_Task statement_: Return each record word for word and omit the pictures.

[Records from a data source]

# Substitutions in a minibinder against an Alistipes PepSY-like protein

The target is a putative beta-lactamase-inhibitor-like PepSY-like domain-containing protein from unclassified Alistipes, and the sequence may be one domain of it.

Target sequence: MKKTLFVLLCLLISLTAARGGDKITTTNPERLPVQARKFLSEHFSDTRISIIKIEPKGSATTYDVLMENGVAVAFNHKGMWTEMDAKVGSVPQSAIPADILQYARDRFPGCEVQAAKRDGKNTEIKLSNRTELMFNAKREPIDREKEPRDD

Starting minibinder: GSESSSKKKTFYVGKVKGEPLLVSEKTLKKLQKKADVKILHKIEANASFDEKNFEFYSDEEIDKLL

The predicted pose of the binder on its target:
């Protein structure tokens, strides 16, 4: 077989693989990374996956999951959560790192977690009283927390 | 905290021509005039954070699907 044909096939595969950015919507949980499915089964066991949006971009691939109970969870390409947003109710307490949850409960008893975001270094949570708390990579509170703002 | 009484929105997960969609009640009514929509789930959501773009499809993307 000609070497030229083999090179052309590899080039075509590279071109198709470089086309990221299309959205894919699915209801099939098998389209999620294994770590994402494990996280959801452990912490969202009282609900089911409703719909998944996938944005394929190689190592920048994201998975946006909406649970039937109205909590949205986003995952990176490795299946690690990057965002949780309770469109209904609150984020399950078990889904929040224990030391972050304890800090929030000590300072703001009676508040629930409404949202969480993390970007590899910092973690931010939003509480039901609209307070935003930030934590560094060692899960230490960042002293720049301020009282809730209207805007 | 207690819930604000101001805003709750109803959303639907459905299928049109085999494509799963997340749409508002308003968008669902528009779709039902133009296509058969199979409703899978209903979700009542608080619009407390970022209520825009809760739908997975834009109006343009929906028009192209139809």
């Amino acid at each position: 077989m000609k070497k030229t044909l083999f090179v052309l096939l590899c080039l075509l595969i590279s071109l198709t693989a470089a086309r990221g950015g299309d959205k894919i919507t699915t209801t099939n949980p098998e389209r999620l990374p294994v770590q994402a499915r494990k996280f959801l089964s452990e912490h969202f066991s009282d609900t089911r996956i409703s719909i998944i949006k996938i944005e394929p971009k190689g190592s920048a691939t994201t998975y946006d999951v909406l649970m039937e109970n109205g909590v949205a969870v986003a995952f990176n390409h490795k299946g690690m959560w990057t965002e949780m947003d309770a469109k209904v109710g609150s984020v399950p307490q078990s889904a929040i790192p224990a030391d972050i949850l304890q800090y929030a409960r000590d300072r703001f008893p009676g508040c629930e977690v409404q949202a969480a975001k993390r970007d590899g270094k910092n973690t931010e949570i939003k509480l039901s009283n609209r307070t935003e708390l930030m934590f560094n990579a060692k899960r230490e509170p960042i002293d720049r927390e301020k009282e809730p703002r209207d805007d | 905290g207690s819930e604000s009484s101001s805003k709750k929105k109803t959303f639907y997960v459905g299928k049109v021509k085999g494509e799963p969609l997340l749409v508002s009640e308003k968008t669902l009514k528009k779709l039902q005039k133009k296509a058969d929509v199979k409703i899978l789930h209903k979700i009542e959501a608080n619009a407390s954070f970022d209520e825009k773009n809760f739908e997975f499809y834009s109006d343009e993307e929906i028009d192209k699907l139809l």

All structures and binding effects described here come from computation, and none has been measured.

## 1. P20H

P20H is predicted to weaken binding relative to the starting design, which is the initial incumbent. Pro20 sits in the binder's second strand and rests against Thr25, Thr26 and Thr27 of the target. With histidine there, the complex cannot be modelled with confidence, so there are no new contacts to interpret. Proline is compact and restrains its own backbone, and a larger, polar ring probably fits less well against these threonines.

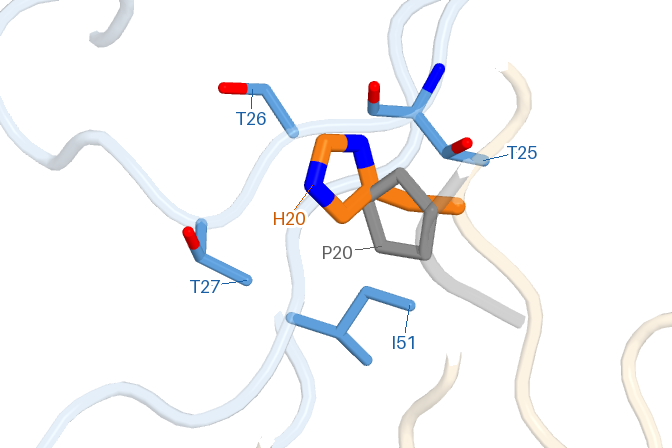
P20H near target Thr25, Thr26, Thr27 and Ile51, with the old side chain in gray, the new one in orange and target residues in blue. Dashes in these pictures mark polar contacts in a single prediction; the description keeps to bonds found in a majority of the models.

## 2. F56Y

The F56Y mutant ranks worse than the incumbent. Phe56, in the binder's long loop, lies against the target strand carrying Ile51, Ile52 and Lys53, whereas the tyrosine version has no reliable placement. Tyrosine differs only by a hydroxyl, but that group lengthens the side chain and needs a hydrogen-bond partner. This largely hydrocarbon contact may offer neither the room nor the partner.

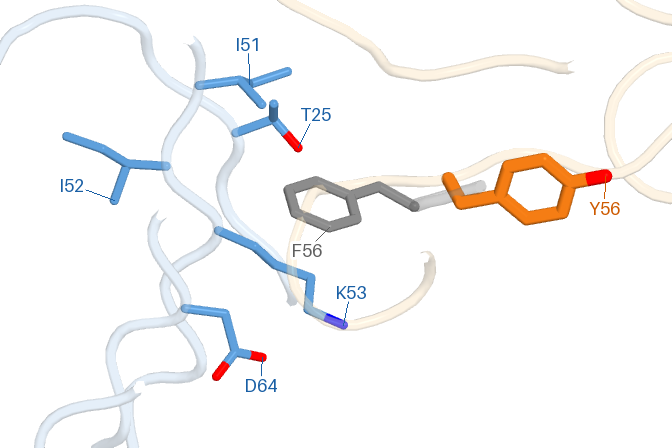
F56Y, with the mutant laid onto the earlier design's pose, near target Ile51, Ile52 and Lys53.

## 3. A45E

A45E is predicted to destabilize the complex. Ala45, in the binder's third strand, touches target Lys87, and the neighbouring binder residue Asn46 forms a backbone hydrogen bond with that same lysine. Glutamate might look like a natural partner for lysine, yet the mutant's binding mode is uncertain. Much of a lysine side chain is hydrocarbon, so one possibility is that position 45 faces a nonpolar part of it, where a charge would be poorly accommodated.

_Result of this exercise_:
# Substitutions in a minibinder against an Alistipes PepSY-like protein

The target is a putative beta-lactamase-inhibitor-like PepSY-like domain-containing protein from unclassified Alistipes, and the sequence may be one domain of it.

Target sequence: MKKTLFVLLCLLISLTAARGGDKITTTNPERLPVQARKFLSEHFSDTRISIIKIEPKGSATTYDVLMENGVAVAFNHKGMWTEMDAKVGSVPQSAIPADILQYARDRFPGCEVQAAKRDGKNTEIKLSNRTELMFNAKREPIDREKEPRDD

Starting minibinder: GSESSSKKKTFYVGKVKGEPLLVSEKTLKKLQKKADVKILHKIEANASFDEKNFEFYSDEEIDKLL

The predicted pose of the binder on its target:
């Protein structure tokens, strides 16, 4: 077989693989990374996956999951959560790192977690009283927390 | 905290021509005039954070699907 044909096939595969950015919507949980499915089964066991949006971009691939109970969870390409947003109710307490949850409960008893975001270094949570708390990579509170703002 | 009484929105997960969609009640009514929509789930959501773009499809993307 000609070497030229083999090179052309590899080039075509590279071109198709470089086309990221299309959205894919699915209801099939098998389209999620294994770590994402494990996280959801452990912490969202009282609900089911409703719909998944996938944005394929190689190592920048994201998975946006909406649970039937109205909590949205986003995952990176490795299946690690990057965002949780309770469109209904609150984020399950078990889904929040224990030391972050304890800090929030000590300072703001009676508040629930409404949202969480993390970007590899910092973690931010939003509480039901609209307070935003930030934590560094060692899960230490960042002293720049301020009282809730209207805007 | 207690819930604000101001805003709750109803959303639907459905299928049109085999494509799963997340749409508002308003968008669902528009779709039902133009296509058969199979409703899978209903979700009542608080619009407390970022209520825009809760739908997975834009109006343009929906028009192209139809």
């Amino acid at each position: 077989m000609k070497k030229t044909l083999f090179v052309l096939l590899c080039l075509l595969i590279s071109l198709t693989a470089a086309r990221g950015g299309d959205k894919i919507t699915t209801t099939n949980p098998e389209r999620l990374p294994v770590q994402a499915r494990k996280f959801l089964s452990e912490h969202f066991s009282d609900t089911r996956i409703s719909i998944i949006k996938i944005e394929p971009k190689g190592s920048a691939t994201t998975y946006d999951v909406l649970m039937e109970n109205g909590v949205a969870v986003a995952f990176n390409h490795k299946g690690m959560w990057t965002e949780m947003d309770a469109k209904v109710g609150s984020v399950p307490q078990s889904a929040i790192p224990a030391d972050i949850l304890q800090y929030a409960r000590d300072r703001f008893p009676g508040c629930e977690v409404q949202a969480a975001k993390r970007d590899g270094k910092n973690t931010e949570i939003k509480l039901s009283n609209r307070t935003e708390l930030m934590f560094n990579a060692k899960r230490e509170p960042i002293d720049r927390e301020k009282e809730p703002r209207d805007d | 905290g207690s819930e604000s009484s101001s805003k709750k929105k109803t959303f639907y997960v459905g299928k049109v021509k085999g494509e799963p969609l997340l749409v508002s009640e308003k968008t669902l009514k528009k779709l039902q005039k133009k296509a058969d929509v199979k409703i899978l789930h209903k979700i009542e959501a608080n619009a407390s954070f970022d209520e825009k773009n809760f739908e997975f499809y834009s109006d343009e993307e929906i028009d192209k699907l139809l």

All structures and binding effects described here come from computation, and none has been measured.

## 1. P20H

P20H is predicted to weaken binding relative to the starting design, which is the initial incumbent. Pro20 sits in the binder's second strand and rests against Thr25, Thr26 and Thr27 of the target. With histidine there, the complex cannot be modelled with confidence, so there are no new contacts to interpret. Proline is compact and restrains its own backbone, and a larger, polar ring probably fits less well against these threonines.

P20H near target Thr25, Thr26, Thr27 and Ile51, with the old side chain in gray, the new one in orange and target residues in blue. Dashes in these pictures mark polar contacts in a single prediction; the description keeps to bonds found in a majority of the models.

## 2. F56Y

The F56Y mutant ranks worse than the incumbent. Phe56, in the binder's long loop, lies against the target strand carrying Ile51, Ile52 and Lys53, whereas the tyrosine version has no reliable placement. Tyrosine differs only by a hydroxyl, but that group lengthens the side chain and needs a hydrogen-bond partner. This largely hydrocarbon contact may offer neither the room nor the partner.

F56Y, with the mutant laid onto the earlier design's pose, near target Ile51, Ile52 and Lys53.

## 3. A45E

A45E is predicted to destabilize the complex. Ala45, in the binder's third strand, touches target Lys87, and the neighbouring binder residue Asn46 forms a backbone hydrogen bond with that same lysine. Glutamate might look like a natural partner for lysine, yet the mutant's binding mode is uncertain. Much of a lysine side chain is hydrocarbon, so one possibility is that position 45 faces a nonpolar part of it, where a charge would be poorly accommodated.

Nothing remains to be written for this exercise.